Many had been identified in the past as failing to meet cleanliness standards.
They looked at medical equipment, beds, sinks, bedpans and toilets.
The inspectors also looked at outpatient departments, and - if appropriate - A&E departments to check for spillages, blood, general stains, debris and dust.
One hospital was not included in the results as it is disputing its score.
Good management 'crucial'
They found a third of the hospitals visited achieved the highest standards in cleanliness across the board.
While 33 hospitals met the highest standards (classed as band one), 43 were classed as having "room for improvement".
WORST HOSPITAL APOLOGISES
Avon and Wiltshire Mental Health Partnership NHS Trust, which runs the worst ranked hospital has apologised to patients and carers.
Barrow Hospital received a ranking of 36% from the Healthcare Commission.
In a statement the trust said: "The conditions reported by the Healthcare Commission are clearly unacceptable and we recognise that we should take all reasonable steps to improve conditions for service users and for staff. "
IT said "state of the art" replacement facilities were currently being built.
Evidence of systemic problems was found in the worst performing 22 hospitals, indicating that cleanliness was unsatisfactory for an environment where clinical care was provided.
But all six worst-performing organisations were mental health hospitals in the NHS or independent sector.
Whether or not "in-house" cleaning teams were used made no difference to cleanliness standards, the commission found.
Fears have been raised in the past that using outside companies was more likely to mean lower standards.
Instead, the crucial factor was whether the cleaning teams were effectively managed and working in partnership with other staff.
Those hospitals failing to meet the highest standards will now be given action plans to help them improve.
Cleanliness spot-checks will also form part of the new annual health assessments planned for NHS organisations.
'A helpful survey'
Simon Gillespie, head of operations at the Healthcare Commission, told the BBC: "There were some excellent results in the NHS and independent sector.
"But there were too many organisations with unacceptable levels of cleanliness, predominantly in mental health facilities which is particularly distressing."
He added: "I wouldn't want to go to one of these worst hospitals.
"The bottom line is walking into an organisation and your feet sticking to the floor because it hasn't been cleaned adequately, smelling the toilets some way before you can see them, urinals encrusted with limescale and urine is really pretty horrible."
Chris Beasley, chief nursing officer for England, Chris Beasley, told the BBC Today programme only a small number of hospitals were poor, but the situation was still "totally unacceptable".
"It's just as important for people who have severe mental health problems to have a clean and comfortable environment as it is with somebody who is going to have open heart surgery."
Dr Paul Grime, chair of the British Medical Association's occupational health committee, said: "Too many of these hospitals are falling short.
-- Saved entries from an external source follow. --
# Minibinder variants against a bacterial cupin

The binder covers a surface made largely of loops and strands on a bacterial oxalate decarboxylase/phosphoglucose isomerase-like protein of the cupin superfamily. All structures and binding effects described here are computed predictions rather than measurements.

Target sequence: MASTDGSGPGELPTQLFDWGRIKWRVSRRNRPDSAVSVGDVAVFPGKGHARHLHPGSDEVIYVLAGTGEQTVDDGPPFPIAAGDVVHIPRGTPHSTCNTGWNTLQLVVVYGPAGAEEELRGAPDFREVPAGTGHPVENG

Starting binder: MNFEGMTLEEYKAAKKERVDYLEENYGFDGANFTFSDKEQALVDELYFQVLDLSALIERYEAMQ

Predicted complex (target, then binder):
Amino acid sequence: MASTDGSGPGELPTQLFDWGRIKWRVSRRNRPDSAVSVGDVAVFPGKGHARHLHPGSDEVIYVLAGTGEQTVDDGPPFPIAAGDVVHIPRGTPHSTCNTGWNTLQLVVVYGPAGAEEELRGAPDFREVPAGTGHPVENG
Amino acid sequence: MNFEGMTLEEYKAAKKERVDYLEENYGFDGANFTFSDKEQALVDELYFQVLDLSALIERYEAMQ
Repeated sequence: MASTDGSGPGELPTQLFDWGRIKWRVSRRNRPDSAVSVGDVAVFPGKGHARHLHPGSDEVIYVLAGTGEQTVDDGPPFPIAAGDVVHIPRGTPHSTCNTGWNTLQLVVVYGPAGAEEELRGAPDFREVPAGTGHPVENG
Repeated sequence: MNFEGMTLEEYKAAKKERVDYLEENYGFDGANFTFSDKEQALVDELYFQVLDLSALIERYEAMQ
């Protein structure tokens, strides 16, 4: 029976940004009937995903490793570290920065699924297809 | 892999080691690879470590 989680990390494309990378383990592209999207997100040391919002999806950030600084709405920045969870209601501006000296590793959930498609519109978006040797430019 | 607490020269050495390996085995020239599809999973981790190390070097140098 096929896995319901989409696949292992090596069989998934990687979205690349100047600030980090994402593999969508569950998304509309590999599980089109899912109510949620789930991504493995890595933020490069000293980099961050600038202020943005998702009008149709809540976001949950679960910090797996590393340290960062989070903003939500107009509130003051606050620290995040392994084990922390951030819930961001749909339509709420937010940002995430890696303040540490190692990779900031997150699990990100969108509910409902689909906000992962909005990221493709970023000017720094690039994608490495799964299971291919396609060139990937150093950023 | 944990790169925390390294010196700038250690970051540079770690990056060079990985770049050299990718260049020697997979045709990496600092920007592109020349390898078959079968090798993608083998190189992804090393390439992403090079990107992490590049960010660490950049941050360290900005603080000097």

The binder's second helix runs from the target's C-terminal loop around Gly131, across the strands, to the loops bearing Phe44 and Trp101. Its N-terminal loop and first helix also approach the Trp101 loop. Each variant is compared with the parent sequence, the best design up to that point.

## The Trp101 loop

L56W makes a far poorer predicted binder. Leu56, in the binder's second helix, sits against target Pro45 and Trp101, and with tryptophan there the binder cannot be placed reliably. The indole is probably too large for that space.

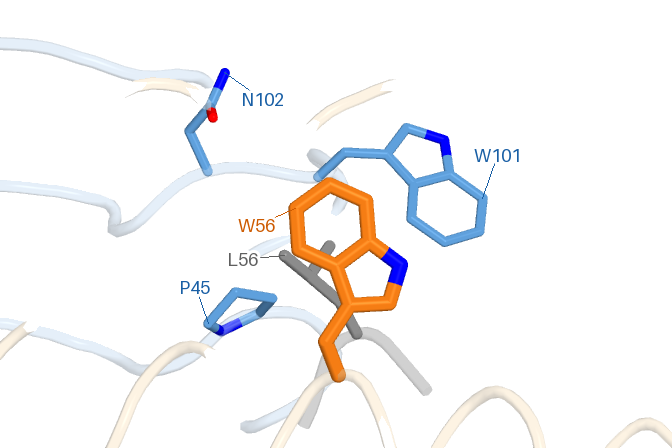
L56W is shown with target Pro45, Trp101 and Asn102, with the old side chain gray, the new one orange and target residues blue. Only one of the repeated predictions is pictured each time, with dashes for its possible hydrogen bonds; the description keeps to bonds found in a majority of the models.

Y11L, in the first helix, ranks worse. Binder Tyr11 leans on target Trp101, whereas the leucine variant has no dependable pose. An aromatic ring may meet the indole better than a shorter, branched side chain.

It is particularly worrying that, despite patients' concerns high numbers of hospitals have not set up robust cleaning systems.
"And the fact that some mental health hospitals have seriously poor levels of cleanliness paints a disturbing picture."
Health Minister Jane Kennedy said: "We recently announced £130m capital funding specifically to update mental health environments and will be announcing further work on enhancing the environment soon."
She said the department would work with the commission and other bodies to rectify poor standards where they had been found.
Shadow Health Secretary Andrew Lansley said: "Every hospital should achieve the highest level of cleanliness. Despite countless government initiatives, standards remain unacceptably low."
And Liberal Democrat health spokesman Steve Webb said: "This report is a wake-up call to a complacent government that warm words and task forces are not enough to end the scandal of dirty hospitals."